## Your instructions
Scan the records for the string "that"; copy each line where it occurs.

*** Opening The data ***

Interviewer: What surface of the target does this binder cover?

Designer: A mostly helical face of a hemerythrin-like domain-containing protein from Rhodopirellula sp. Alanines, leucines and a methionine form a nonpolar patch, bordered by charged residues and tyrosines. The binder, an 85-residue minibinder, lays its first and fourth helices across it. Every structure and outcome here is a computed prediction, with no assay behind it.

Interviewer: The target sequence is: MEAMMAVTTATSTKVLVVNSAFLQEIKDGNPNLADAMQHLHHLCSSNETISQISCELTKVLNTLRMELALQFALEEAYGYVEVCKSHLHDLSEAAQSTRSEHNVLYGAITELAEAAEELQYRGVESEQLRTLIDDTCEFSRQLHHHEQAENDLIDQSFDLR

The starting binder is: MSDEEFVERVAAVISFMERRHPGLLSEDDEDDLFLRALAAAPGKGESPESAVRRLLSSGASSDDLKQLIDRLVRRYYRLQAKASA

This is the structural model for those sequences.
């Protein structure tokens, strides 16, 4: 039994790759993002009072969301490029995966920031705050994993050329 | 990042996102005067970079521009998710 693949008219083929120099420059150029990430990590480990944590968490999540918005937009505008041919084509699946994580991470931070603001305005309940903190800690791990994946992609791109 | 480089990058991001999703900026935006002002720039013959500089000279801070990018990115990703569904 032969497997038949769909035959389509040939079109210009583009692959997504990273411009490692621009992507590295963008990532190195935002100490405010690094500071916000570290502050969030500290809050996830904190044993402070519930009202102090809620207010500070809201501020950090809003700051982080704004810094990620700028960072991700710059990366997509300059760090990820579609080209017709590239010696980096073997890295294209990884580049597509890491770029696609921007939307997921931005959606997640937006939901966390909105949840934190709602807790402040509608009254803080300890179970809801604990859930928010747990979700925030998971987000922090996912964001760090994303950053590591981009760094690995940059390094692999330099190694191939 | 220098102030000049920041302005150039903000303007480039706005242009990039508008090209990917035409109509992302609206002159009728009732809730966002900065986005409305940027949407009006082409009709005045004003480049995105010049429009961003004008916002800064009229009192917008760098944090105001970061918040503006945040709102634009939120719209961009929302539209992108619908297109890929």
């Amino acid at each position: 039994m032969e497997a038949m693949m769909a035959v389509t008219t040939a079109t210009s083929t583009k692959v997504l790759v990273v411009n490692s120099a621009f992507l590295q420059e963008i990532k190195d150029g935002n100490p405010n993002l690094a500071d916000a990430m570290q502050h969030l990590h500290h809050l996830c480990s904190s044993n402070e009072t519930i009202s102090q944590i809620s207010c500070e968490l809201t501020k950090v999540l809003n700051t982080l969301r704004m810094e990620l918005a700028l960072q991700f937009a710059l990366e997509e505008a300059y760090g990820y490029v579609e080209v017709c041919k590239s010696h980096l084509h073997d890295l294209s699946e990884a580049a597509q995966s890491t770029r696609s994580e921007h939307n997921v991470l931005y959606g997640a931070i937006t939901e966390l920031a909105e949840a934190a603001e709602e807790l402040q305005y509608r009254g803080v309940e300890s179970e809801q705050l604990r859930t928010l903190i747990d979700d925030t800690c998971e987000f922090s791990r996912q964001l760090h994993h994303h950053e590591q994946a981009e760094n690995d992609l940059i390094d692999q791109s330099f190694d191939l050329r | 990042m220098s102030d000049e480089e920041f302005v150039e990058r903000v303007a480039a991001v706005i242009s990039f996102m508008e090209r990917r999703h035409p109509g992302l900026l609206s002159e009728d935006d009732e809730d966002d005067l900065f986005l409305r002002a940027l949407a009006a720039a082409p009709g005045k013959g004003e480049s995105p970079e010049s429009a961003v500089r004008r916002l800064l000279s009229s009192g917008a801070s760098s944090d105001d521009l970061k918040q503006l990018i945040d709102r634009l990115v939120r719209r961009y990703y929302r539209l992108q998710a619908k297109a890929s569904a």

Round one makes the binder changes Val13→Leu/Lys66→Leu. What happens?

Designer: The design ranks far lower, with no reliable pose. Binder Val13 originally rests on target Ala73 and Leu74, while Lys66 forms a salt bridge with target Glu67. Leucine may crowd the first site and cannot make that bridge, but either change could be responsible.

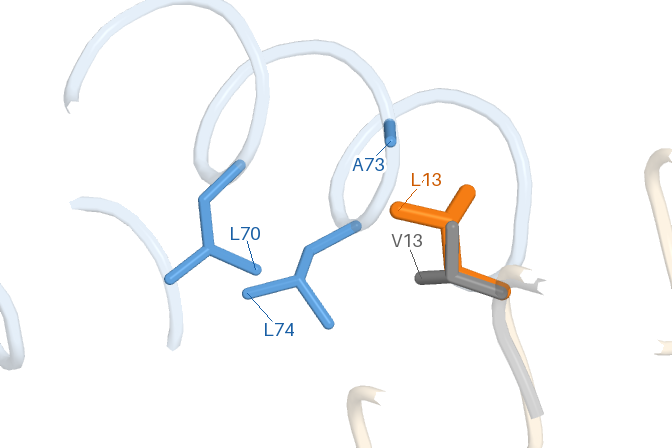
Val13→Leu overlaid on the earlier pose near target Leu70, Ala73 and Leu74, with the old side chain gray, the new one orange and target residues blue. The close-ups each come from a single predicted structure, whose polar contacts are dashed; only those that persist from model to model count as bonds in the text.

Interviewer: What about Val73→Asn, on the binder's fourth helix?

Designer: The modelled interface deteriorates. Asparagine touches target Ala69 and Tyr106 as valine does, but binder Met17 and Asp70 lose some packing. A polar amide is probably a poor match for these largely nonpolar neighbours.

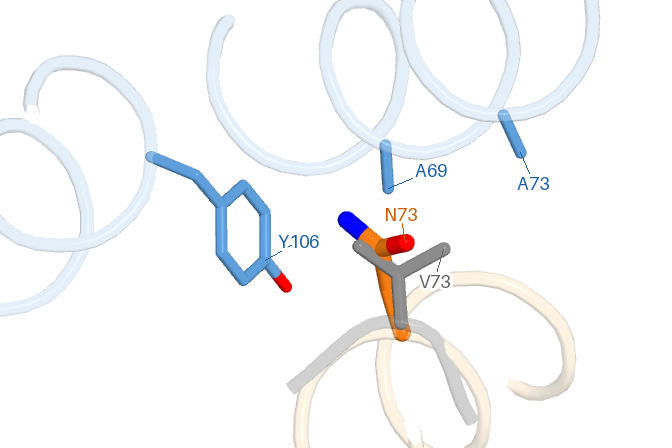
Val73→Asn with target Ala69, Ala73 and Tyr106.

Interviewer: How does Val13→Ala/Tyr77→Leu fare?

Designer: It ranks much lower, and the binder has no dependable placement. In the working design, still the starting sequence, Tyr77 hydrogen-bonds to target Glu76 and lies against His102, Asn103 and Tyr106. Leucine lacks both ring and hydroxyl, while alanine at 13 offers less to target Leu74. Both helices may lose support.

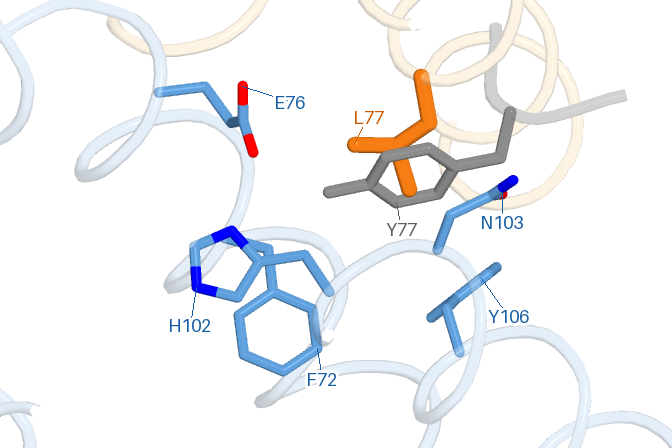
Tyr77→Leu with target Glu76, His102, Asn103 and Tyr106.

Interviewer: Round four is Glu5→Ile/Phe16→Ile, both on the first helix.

*** Closing The data ***

## Result for this task
Designer: The design ranks far lower, with no reliable pose. Binder Val13 originally rests on target Ala73 and Leu74, while Lys66 forms a salt bridge with target Glu67. Leucine may crowd the first site and cannot make that bridge, but either change could be responsible.
Val13→Leu overlaid on the earlier pose near target Leu70, Ala73 and Leu74, with the old side chain gray, the new one orange and target residues blue. The close-ups each come from a single predicted structure, whose polar contacts are dashed; only those that persist from model to model count as bonds in the text.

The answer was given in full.